Неделю назад Люси с радостью выслушала бы эти откровения. Но сейчас ее воротит от них.
– Он мне сказал, что живым серебро нужнее, чем мертвецам, – говорит Сэм, пока Люси собирается в город. – Он мне давно сказал, что его не нужно хоронить, как хоронят всех. – Более тихим голосом Сэм добавляет: – Он сказал, что не заслуживает этого. Клянусь тебе, я собиралась оставить монетки при нем, но в ту ночь он словно сам мне об этом сказал. Из могилы. Ты его не слышала?
Люси разглядывает Сэм с одной стороны, с другой. Как бы она ни прищуривалась, ей не разглядеть, где у Сэм заканчивается правда и начинается ложь. И есть ли для Сэм какая-нибудь разница.

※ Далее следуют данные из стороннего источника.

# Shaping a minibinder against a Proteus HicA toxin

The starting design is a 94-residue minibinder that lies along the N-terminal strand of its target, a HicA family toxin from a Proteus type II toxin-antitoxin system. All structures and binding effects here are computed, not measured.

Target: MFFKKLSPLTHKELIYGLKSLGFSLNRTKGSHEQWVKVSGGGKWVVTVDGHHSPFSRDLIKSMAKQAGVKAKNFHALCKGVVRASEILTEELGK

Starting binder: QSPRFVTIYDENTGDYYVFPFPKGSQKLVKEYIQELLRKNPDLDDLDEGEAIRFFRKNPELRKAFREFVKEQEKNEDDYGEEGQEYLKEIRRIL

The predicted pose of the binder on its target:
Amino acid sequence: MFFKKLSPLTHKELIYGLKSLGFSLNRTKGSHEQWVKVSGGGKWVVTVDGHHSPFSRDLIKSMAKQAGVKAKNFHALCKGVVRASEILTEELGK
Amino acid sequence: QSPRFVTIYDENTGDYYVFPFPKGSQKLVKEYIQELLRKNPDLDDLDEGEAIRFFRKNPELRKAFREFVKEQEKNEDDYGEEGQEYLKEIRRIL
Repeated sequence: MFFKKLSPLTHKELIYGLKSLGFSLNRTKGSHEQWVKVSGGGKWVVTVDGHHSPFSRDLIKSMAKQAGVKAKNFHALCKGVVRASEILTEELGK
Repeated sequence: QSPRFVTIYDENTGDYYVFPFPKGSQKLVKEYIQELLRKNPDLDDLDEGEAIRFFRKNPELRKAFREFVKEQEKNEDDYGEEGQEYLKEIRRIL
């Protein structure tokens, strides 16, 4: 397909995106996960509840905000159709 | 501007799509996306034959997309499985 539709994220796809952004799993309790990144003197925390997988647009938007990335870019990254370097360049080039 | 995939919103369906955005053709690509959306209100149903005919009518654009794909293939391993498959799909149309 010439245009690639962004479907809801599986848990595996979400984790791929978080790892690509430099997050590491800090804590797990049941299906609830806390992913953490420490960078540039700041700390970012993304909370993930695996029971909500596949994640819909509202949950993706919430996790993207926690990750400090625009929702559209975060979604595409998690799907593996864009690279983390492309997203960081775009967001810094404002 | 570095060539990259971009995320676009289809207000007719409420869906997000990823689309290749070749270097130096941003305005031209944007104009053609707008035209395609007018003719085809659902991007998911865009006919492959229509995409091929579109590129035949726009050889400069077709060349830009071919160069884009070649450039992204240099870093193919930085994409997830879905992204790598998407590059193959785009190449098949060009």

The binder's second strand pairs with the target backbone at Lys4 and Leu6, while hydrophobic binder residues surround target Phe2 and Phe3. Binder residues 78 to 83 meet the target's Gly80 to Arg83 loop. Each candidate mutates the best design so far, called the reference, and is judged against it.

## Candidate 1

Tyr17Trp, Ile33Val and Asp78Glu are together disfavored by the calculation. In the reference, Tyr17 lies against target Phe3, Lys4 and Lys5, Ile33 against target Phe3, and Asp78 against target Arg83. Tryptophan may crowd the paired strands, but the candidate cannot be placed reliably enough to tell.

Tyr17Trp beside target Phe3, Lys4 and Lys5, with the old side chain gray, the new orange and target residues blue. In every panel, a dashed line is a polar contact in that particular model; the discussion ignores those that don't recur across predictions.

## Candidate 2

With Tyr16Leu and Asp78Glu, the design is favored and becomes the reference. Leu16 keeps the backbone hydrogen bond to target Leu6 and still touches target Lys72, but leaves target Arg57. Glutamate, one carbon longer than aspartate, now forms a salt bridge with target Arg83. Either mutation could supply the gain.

– Постой, – говорит Сэм, хватая Люси за локоть. – И ма. Он сказал, что ма…
Люси отталкивает Сэм.
– Нет. Не говори со мной про ма.
Сэм не возвращается на прежнее место. Люси делает шаг назад. Они смотрят друг на друга. Люси делает еще один шаг назад. И еще, и еще шаг, и часть ее радуется, часть ее уже в Суитуотере, уже репетирует историю про сиротку – ее малая, запутавшаяся часть испытывает облегчение оттого, что Сэм там не будет, что ей не придется объяснять людям странности Сэм.
Люси поворачивается.
Сэм окликает ее в последний раз. Страх в ее голосе узнается безошибочно.
– Люси – у тебя кровь.
Люси прикасается рукой к своему платью сзади. Рука ощущает влагу. Она поднимает юбку и обнаруживает, что ее нижнее белье тоже в крови. Но кожа внизу повсюду целая. Она не чувствует никакой боли, несмотря на влагу между ног. Она нюхает свои пальцы и под медным привкусом ощущает другой запах, еще противнее.

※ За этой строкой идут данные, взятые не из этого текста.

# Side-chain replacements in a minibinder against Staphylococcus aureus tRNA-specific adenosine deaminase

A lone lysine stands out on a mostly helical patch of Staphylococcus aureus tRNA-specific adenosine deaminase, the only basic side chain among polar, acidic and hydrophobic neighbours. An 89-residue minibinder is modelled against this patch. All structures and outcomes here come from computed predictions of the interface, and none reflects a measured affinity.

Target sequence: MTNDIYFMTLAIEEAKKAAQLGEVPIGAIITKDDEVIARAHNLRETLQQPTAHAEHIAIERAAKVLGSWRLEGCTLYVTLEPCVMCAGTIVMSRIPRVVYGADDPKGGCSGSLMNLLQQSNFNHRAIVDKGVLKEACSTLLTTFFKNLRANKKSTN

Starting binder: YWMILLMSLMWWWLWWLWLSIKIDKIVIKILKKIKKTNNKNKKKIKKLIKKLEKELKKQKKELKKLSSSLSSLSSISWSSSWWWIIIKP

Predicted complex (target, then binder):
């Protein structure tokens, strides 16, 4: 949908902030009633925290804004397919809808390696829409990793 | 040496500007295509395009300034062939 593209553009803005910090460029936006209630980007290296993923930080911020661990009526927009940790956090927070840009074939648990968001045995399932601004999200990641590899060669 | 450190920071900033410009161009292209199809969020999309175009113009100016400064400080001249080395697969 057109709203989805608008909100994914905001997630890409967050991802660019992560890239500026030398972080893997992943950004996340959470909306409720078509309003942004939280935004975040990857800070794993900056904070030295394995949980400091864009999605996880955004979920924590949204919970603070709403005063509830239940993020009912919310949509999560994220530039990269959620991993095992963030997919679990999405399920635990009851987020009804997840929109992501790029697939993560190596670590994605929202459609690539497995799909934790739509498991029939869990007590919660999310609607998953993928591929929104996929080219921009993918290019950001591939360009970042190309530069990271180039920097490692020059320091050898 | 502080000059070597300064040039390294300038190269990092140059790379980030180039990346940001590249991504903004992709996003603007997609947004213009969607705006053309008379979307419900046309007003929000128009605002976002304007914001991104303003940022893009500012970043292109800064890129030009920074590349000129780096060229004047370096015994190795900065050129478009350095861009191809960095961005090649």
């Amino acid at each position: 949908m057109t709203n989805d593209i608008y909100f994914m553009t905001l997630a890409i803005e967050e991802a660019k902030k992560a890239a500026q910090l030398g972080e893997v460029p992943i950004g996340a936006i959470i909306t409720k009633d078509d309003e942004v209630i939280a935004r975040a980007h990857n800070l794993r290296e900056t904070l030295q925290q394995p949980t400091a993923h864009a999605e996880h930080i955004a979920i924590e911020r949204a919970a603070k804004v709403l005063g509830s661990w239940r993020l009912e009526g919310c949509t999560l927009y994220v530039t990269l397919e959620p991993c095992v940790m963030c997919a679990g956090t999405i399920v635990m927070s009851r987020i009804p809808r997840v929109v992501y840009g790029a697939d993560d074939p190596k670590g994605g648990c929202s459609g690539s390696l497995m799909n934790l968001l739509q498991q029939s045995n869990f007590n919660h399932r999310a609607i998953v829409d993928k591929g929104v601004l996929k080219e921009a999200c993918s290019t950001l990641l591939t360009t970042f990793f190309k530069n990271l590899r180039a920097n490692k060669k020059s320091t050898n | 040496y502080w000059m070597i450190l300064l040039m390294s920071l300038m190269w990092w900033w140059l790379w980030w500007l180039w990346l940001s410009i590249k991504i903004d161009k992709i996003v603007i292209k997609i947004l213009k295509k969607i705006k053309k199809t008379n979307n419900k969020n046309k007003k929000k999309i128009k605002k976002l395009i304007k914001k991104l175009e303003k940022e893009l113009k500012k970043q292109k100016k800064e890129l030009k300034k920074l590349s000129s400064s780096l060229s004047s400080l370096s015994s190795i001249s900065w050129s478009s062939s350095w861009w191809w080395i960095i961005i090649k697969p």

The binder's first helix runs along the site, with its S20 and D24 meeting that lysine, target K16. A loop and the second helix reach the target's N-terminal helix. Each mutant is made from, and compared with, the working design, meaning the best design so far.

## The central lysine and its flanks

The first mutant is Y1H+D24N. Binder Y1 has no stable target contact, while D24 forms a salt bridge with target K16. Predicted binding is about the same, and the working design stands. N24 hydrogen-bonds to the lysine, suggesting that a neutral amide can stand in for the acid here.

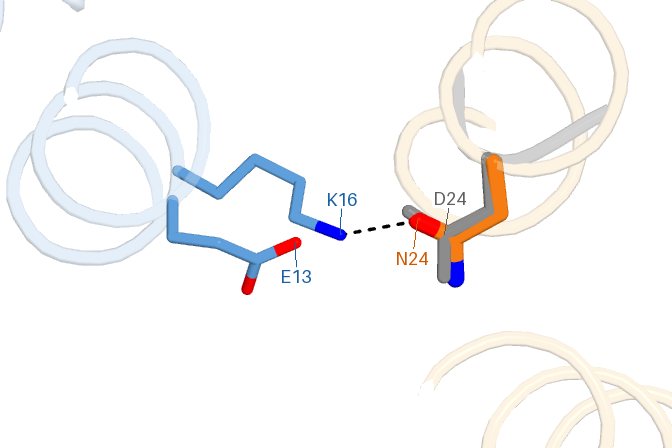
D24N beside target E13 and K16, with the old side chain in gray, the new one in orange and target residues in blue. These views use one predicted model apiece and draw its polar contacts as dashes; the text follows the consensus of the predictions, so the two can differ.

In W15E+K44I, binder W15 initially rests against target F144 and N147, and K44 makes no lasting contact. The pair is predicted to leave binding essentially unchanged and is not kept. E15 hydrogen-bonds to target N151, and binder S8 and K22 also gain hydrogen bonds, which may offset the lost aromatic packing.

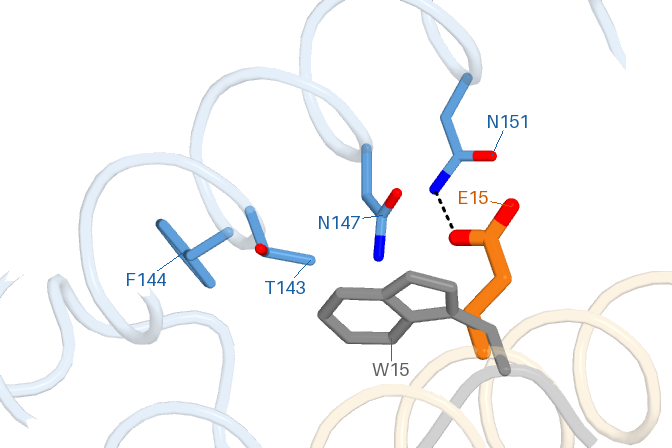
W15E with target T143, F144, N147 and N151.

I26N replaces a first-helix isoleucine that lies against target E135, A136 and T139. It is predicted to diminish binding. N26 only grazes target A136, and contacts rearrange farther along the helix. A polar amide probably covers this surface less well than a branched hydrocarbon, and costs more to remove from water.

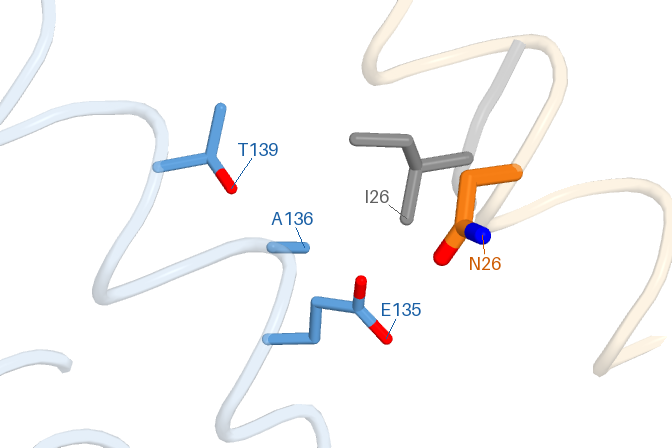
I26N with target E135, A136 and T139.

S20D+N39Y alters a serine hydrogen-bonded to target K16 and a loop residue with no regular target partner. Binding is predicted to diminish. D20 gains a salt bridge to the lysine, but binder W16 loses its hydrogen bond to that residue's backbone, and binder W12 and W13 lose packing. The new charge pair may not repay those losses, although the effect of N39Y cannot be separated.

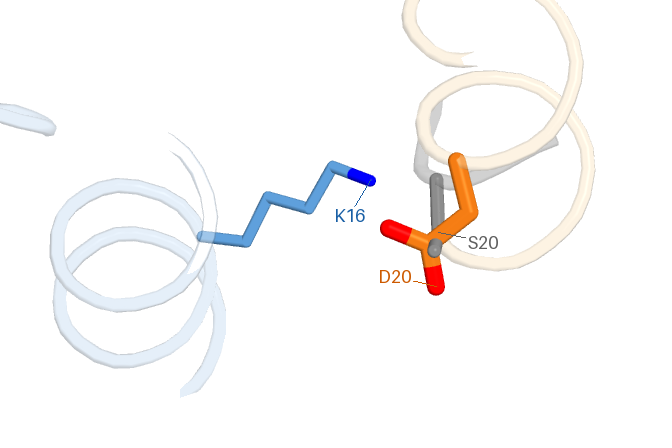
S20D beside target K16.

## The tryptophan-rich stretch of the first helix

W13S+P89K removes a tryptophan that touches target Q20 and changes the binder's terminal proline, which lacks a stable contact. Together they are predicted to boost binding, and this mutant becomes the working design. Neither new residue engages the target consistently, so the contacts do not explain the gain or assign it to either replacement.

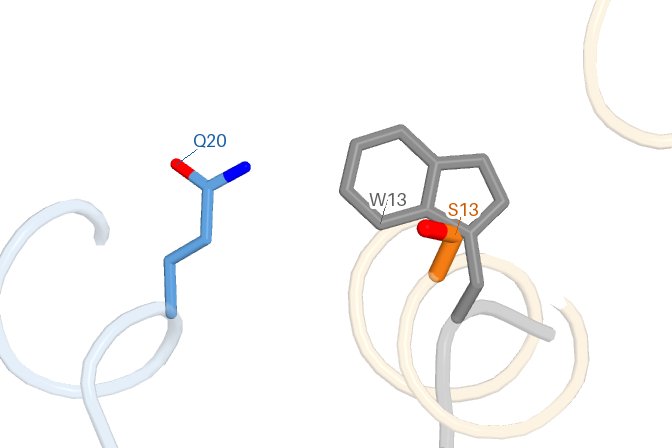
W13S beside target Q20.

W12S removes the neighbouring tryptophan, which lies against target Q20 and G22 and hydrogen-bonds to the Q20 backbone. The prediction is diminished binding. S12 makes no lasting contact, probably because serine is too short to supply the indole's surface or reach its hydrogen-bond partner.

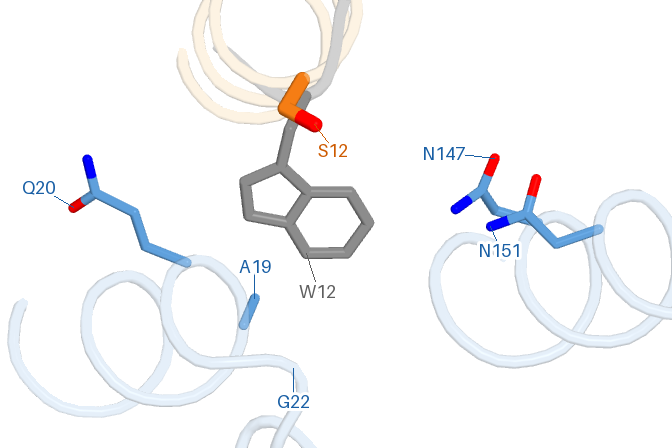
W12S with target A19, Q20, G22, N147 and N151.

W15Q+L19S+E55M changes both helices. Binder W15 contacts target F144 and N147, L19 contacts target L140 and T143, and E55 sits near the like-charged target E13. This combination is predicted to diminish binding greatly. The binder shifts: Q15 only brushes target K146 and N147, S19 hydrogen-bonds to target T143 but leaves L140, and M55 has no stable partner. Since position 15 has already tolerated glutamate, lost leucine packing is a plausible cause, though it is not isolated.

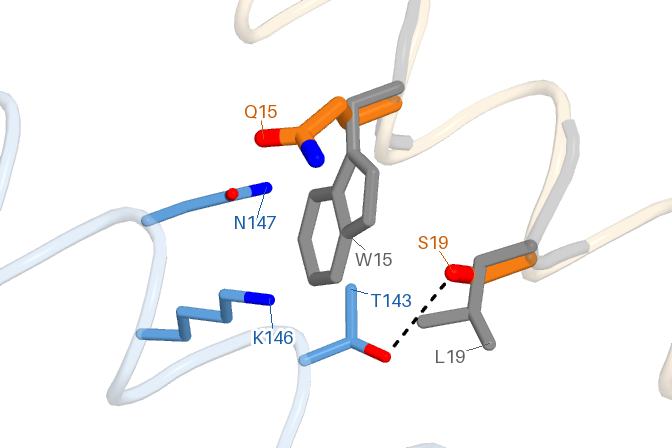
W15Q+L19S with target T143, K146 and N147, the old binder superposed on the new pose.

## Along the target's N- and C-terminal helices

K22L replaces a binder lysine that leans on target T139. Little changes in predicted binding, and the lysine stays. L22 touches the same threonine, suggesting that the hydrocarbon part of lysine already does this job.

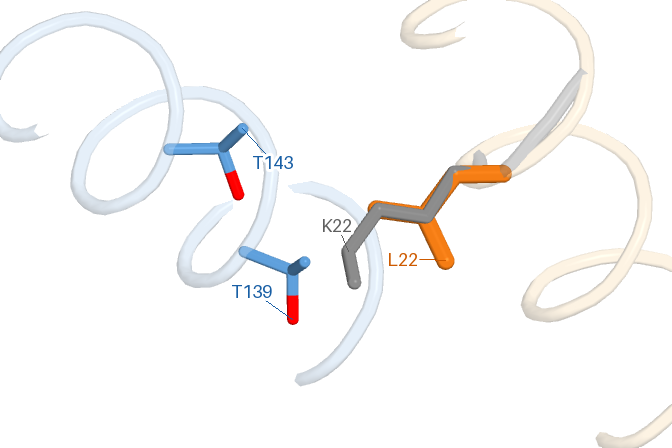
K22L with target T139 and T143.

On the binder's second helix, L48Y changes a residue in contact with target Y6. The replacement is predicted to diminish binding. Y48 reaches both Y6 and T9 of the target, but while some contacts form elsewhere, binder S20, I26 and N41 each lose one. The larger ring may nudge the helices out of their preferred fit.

Ма говорила, что этот день они отпразднуют с пирогом, солеными сливами и новым платьем для Люси. Ма говорила, что Люси в этот день станет женщиной. Кровь течет свободно, оставляя после себя томление пустоты. Люси расстается с этим почти без боли. Хотя ни пирогов, ни праздника не будет, она с уверенностью, заявляющей о себе тяжестью в ее теле, чувствует истинность слов ма: она больше не маленькая девочка.
Лицо Сэм от ужаса становится совсем детским, словно Люси на ее глазах обретает новую и пугающую силу. Люси впервые, глядя на младшую сестру, чувствует, как по ее жилам вместе с кровью струится жалость. Она не думала, что должна будет оставить позади и это.
– Я скоро вернусь, – говорит Люси, сдаваясь. – Принесу какую-нибудь еду. После того как найду работу.
Люси принимается отмывать пятна, а Сэм отходит в сторону. Очистив, насколько это возможно, ткань, выжав ее до влажности, чуть превышающей влажность воздуха, набив траву в трусики и глотнув холодной воды, чтобы облегчить тяжесть в желудке, Люси, прищурившись, смотрит в сторону берега и замечает фигуру среди деревьев.
– Я сейчас ухожу в город, – кричит Люси.
Человек поднимает голову.
– Вы будете здесь? – говорит Люси.
Она хотела, чтобы эти слова прозвучали как приказ. Но расстояние между ними и рев реки не позволяют ей сделать это. То, что она произносит, звучит как вопрос.
Часть втораяХХ59
Череп
Ма – их солнце, она же – их луна. Ее бледное лицо над порогом нового дома, изнутри наружу, в сторону света из тени. Она готовит место для тигра.